In the data below, which lines hold the word "onto"? Copy them.
━━━ MATERIAL PROVIDED ━━━
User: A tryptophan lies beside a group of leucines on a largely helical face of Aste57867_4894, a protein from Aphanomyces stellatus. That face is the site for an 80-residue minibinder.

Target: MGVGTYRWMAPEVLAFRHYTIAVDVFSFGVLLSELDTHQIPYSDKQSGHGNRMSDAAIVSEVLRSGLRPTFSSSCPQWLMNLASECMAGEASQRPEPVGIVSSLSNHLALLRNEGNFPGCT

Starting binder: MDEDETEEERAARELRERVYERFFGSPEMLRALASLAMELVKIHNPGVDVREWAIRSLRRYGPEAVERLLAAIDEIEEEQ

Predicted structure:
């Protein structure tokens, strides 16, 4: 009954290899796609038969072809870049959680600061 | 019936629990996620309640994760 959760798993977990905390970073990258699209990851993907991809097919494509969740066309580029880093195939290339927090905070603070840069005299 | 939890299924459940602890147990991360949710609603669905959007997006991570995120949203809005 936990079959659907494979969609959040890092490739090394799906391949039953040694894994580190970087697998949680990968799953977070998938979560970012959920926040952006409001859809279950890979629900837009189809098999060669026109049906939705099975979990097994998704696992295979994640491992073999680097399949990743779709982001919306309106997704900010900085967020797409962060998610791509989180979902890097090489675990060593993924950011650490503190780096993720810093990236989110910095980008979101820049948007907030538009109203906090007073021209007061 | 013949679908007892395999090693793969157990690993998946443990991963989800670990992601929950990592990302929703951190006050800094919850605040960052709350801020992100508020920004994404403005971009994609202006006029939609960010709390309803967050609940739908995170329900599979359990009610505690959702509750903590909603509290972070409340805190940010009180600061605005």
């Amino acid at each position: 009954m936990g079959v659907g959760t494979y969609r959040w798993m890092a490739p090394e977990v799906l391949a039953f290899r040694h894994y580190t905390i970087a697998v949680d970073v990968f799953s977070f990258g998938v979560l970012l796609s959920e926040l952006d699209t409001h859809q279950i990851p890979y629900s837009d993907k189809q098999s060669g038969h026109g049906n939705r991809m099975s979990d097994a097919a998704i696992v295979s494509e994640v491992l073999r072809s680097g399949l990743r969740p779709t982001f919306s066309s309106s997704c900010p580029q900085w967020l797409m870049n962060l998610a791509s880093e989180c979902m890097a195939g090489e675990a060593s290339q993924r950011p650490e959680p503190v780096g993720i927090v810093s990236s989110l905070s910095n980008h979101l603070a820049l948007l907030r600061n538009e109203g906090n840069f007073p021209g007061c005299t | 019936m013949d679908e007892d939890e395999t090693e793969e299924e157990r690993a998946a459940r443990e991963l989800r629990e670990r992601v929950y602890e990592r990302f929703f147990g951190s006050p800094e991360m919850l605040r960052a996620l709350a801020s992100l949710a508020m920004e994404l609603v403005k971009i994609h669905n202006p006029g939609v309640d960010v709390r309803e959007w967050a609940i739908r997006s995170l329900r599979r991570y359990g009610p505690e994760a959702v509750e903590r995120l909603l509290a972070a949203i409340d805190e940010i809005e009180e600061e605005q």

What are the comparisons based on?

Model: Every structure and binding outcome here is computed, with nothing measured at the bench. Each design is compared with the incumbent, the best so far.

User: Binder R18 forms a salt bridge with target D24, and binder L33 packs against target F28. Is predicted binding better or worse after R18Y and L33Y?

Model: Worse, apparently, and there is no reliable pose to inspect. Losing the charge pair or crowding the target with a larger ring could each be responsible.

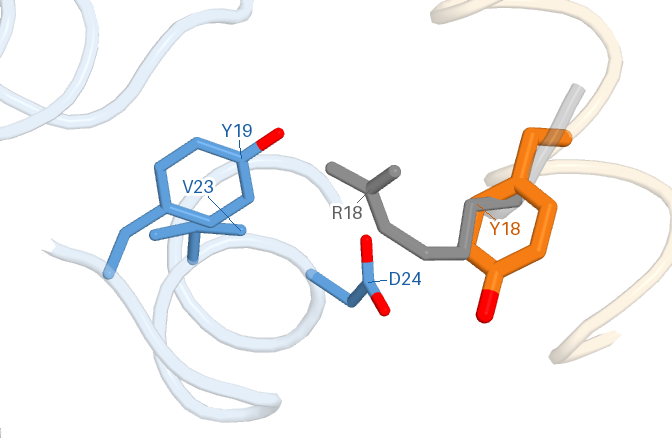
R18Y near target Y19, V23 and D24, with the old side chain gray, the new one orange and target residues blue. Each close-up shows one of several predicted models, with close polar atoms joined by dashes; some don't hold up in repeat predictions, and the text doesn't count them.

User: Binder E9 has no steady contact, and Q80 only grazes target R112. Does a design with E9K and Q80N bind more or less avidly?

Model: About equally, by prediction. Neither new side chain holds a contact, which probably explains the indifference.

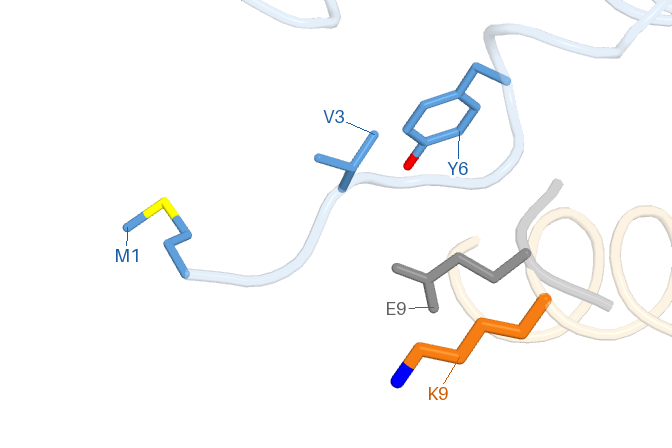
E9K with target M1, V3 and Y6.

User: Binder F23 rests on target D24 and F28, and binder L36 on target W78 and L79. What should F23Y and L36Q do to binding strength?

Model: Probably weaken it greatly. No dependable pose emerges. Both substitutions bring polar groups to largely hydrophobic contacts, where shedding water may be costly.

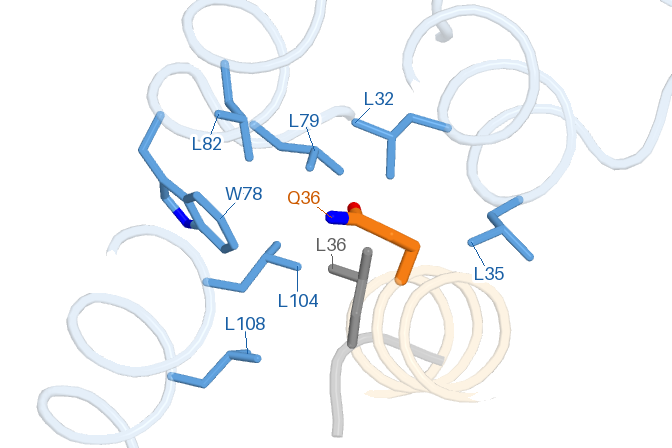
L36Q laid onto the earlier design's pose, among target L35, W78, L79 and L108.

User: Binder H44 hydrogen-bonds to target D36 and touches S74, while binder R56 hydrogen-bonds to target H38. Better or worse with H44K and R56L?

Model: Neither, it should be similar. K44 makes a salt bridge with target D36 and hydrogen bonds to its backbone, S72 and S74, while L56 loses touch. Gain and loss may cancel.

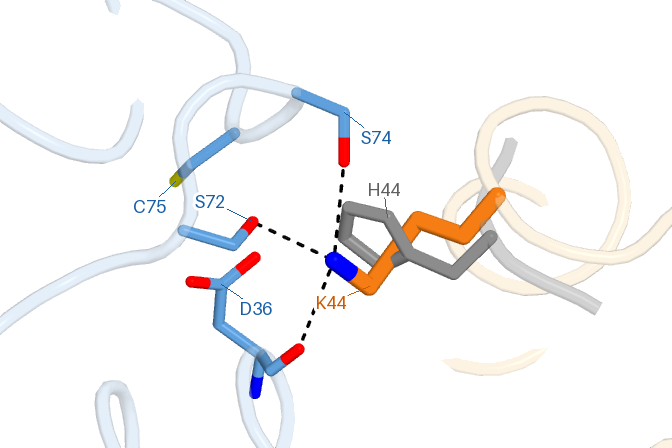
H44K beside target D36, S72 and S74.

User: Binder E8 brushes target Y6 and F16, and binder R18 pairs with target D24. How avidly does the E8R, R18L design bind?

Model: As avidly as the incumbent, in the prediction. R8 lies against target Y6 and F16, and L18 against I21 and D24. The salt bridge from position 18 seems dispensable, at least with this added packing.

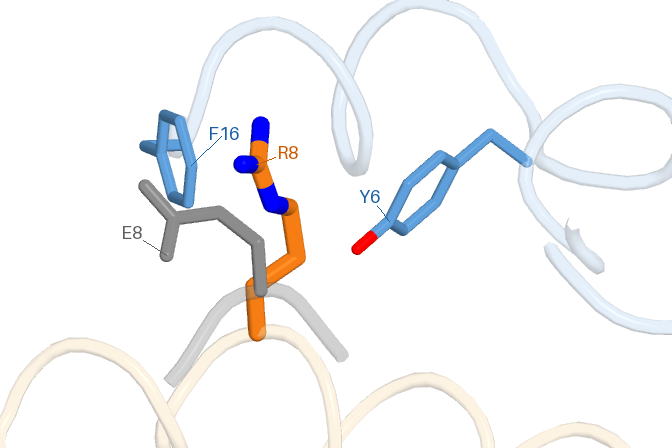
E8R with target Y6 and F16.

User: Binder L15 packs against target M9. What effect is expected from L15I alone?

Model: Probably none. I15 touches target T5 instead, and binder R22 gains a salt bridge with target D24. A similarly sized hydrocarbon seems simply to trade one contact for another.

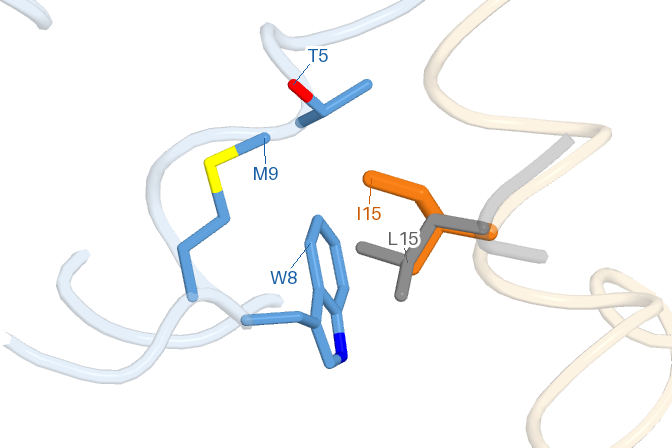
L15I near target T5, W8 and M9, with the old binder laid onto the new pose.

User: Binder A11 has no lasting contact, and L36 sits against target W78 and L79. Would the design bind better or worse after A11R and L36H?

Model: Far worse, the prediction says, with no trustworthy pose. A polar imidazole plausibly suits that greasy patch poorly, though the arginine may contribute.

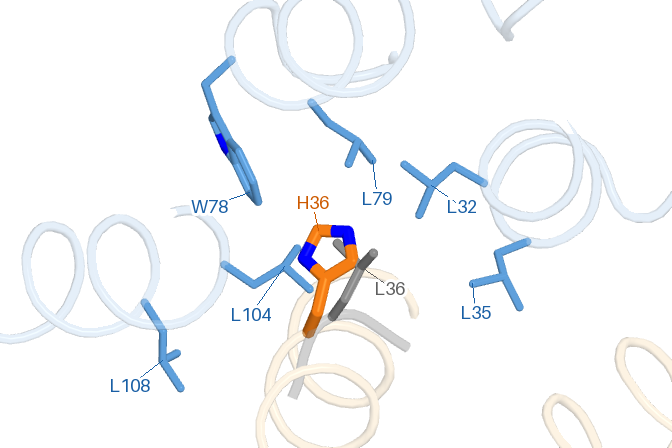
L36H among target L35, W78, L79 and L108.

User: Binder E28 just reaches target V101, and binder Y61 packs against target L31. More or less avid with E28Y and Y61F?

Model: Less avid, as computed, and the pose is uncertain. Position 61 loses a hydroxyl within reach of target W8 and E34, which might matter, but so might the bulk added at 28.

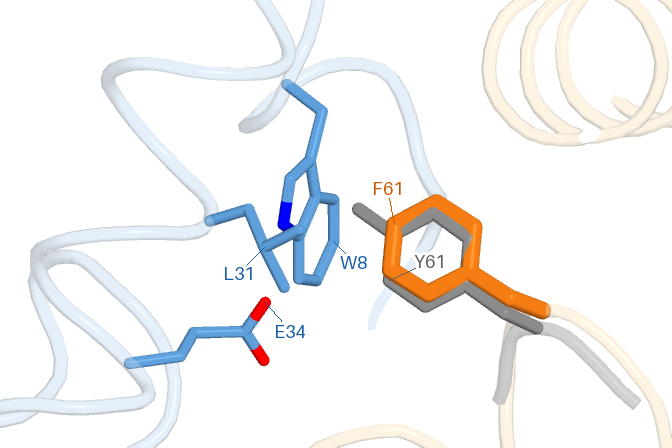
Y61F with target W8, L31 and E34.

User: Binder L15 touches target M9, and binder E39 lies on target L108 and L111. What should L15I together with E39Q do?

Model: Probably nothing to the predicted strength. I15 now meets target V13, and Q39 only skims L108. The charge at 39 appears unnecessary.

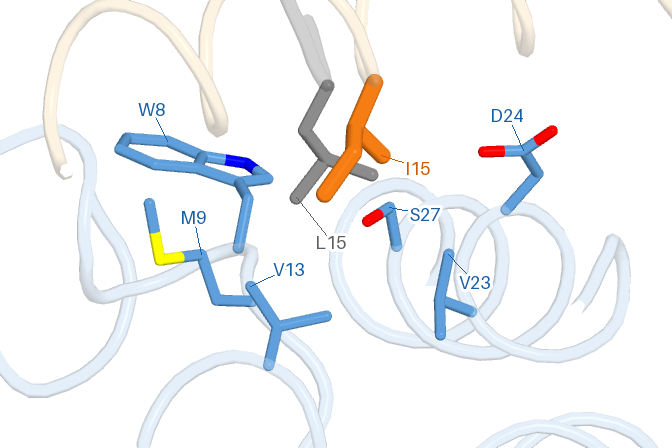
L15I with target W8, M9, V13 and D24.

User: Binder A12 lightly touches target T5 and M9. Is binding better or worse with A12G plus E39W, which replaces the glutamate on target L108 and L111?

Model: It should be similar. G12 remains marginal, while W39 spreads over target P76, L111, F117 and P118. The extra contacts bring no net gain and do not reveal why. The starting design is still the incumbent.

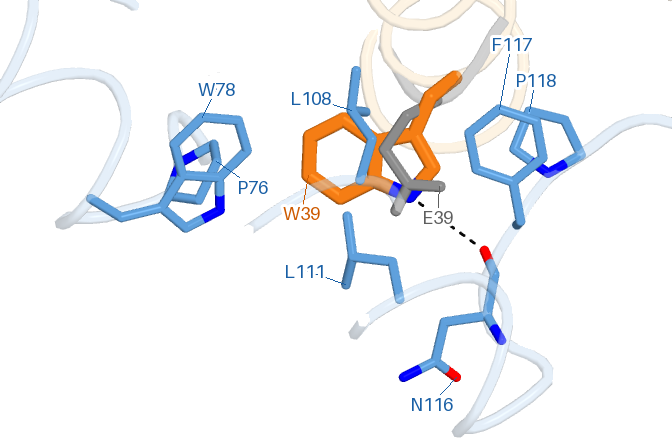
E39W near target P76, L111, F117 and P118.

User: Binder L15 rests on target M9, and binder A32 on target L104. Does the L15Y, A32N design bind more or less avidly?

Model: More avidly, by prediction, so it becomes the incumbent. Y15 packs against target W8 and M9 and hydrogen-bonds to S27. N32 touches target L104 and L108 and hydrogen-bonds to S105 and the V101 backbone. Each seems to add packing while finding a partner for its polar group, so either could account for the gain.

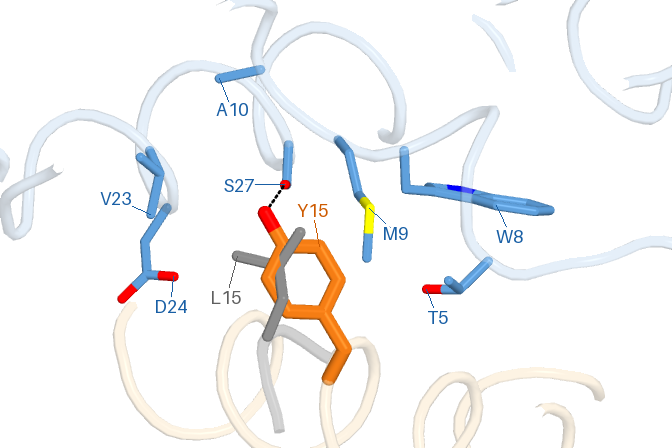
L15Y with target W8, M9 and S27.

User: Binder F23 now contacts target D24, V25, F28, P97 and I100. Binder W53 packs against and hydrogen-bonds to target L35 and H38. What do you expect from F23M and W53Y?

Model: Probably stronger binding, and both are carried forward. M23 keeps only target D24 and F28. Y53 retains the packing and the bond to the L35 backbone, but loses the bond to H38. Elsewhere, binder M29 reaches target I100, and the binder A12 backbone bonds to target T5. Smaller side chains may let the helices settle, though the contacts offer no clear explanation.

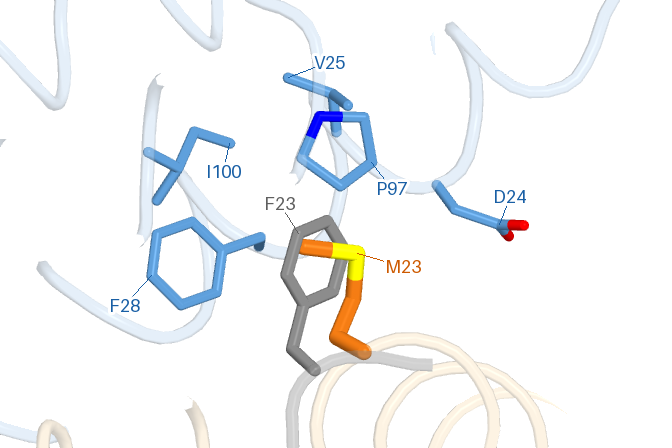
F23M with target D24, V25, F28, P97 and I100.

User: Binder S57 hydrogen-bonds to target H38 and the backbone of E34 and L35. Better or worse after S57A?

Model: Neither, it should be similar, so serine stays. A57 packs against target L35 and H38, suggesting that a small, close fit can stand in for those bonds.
━━━
◆ **REPLY TO THE TASK**
L36Q laid onto the earlier design's pose, among target L35, W78, L79 and L108.
L15I near target T5, W8 and M9, with the old binder laid onto the new pose.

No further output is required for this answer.